Early in a drought, when there is ample quantity of dry pasture available, a suitable feeding strategy may involve the feeding of a protein source to balance the animals’ diet and improve intake levels. This strategy is only suitable for dry stock and will not be adequate for stock with higher demands (pregnancy, lactation or growth). To choose feeds in these circumstances first determine the cost per kilogram of crude protein (CP) provided.

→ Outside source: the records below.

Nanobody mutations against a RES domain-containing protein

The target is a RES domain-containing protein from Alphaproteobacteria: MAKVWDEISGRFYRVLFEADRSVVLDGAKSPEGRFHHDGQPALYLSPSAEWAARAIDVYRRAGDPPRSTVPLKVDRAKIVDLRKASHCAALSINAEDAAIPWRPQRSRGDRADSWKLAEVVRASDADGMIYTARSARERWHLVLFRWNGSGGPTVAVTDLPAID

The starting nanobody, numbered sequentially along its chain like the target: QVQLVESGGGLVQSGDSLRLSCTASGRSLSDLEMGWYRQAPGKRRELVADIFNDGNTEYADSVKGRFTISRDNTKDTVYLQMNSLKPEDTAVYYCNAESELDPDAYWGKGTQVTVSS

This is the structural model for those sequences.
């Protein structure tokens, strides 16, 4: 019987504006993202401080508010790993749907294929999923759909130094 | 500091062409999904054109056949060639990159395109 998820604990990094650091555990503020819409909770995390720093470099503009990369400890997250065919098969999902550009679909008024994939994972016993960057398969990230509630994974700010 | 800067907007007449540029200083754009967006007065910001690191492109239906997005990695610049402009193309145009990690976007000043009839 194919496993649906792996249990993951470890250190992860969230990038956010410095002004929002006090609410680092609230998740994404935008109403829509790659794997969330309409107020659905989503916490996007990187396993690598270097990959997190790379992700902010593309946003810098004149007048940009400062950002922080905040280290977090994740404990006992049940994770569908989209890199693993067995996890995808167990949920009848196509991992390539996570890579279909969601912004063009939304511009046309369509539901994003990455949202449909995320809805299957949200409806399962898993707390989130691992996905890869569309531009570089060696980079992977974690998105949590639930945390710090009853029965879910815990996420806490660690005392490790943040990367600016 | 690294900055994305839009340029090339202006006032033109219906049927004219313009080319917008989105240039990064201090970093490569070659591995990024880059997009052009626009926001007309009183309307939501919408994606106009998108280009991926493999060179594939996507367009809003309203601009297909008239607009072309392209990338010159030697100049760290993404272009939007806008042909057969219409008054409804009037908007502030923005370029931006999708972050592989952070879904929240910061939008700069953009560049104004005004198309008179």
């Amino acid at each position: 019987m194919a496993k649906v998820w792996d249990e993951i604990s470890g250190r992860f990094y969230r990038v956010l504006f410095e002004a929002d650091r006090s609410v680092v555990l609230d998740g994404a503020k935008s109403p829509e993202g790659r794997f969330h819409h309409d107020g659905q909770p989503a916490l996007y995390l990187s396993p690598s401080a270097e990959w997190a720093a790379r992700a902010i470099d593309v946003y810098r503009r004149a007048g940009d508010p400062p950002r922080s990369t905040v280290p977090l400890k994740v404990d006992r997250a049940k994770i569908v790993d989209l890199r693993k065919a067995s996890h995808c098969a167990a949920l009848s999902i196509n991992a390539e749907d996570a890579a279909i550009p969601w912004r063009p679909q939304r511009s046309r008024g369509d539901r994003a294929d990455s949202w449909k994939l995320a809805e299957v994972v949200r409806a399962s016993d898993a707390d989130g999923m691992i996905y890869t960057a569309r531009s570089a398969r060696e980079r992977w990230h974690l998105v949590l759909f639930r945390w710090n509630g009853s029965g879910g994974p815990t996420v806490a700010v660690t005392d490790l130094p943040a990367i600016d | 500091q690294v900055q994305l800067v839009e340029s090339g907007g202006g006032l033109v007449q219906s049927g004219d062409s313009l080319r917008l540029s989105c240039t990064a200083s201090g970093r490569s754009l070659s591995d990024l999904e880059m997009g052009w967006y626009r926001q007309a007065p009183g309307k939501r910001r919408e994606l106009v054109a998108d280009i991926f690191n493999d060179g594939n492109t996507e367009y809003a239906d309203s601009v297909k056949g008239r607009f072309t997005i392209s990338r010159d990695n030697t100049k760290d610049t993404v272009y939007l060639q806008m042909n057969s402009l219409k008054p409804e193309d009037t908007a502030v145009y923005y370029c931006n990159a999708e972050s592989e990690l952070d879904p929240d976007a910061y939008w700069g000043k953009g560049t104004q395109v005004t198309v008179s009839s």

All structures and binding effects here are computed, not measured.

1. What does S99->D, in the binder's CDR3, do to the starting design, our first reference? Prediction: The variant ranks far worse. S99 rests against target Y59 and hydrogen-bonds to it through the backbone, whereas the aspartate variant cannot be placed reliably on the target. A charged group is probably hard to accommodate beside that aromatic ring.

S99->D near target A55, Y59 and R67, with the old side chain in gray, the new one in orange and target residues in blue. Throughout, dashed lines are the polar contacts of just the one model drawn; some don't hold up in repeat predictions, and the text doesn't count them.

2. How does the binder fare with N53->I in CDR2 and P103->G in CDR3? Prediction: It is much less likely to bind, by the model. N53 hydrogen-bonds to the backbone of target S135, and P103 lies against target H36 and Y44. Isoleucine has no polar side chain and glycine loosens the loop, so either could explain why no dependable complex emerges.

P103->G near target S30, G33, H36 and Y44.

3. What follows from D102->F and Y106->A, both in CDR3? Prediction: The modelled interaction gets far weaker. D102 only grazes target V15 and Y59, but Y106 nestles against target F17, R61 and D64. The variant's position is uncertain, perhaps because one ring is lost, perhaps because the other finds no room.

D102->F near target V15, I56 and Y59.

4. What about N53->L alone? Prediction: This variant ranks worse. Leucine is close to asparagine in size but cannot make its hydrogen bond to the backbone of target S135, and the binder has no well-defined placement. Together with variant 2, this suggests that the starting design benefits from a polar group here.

To determine protein costs we first need to determine the cost per kilogram of dry matter as before, and then divide that value by the crude protein percentage (CP%) and multiply by 100. The following example shows the calculation for the cost of lupin protein—lupins are a popular choice as a protein-rich supplement.
Cost per tonne = $450
Cost per kg DM = $450 × 10 ÷ 90 = 50c/kg DM
Lupins have an average crude protein percentage of 32%. Therefore:
Protein cost = 50c/kg ÷ 32 ×100 = $1.56/kg CP
Another alternative often used to supplement crude protein is urea lick blocks. These supply a non-protein nitrogen source. A typical commercial 10% urea block with some additional monoammonium phosphate (MAP) will supply the equivalent of around 40% CP.
Urea lick blocks
Cost per 20 kg block = $17
Cost per kg = $17 ÷ 20 = 85c/kg
Protein cost = 85c/kg ÷ 40 × 100 = $2.12/kg CP
These calculations show that lupins are far cheaper than urea lick block in providing crude protein. Lupins also contain energy which blocks do not provide.
There are many other possible alternatives to providing protein to stock. This method will determine the most cost-effective alternative.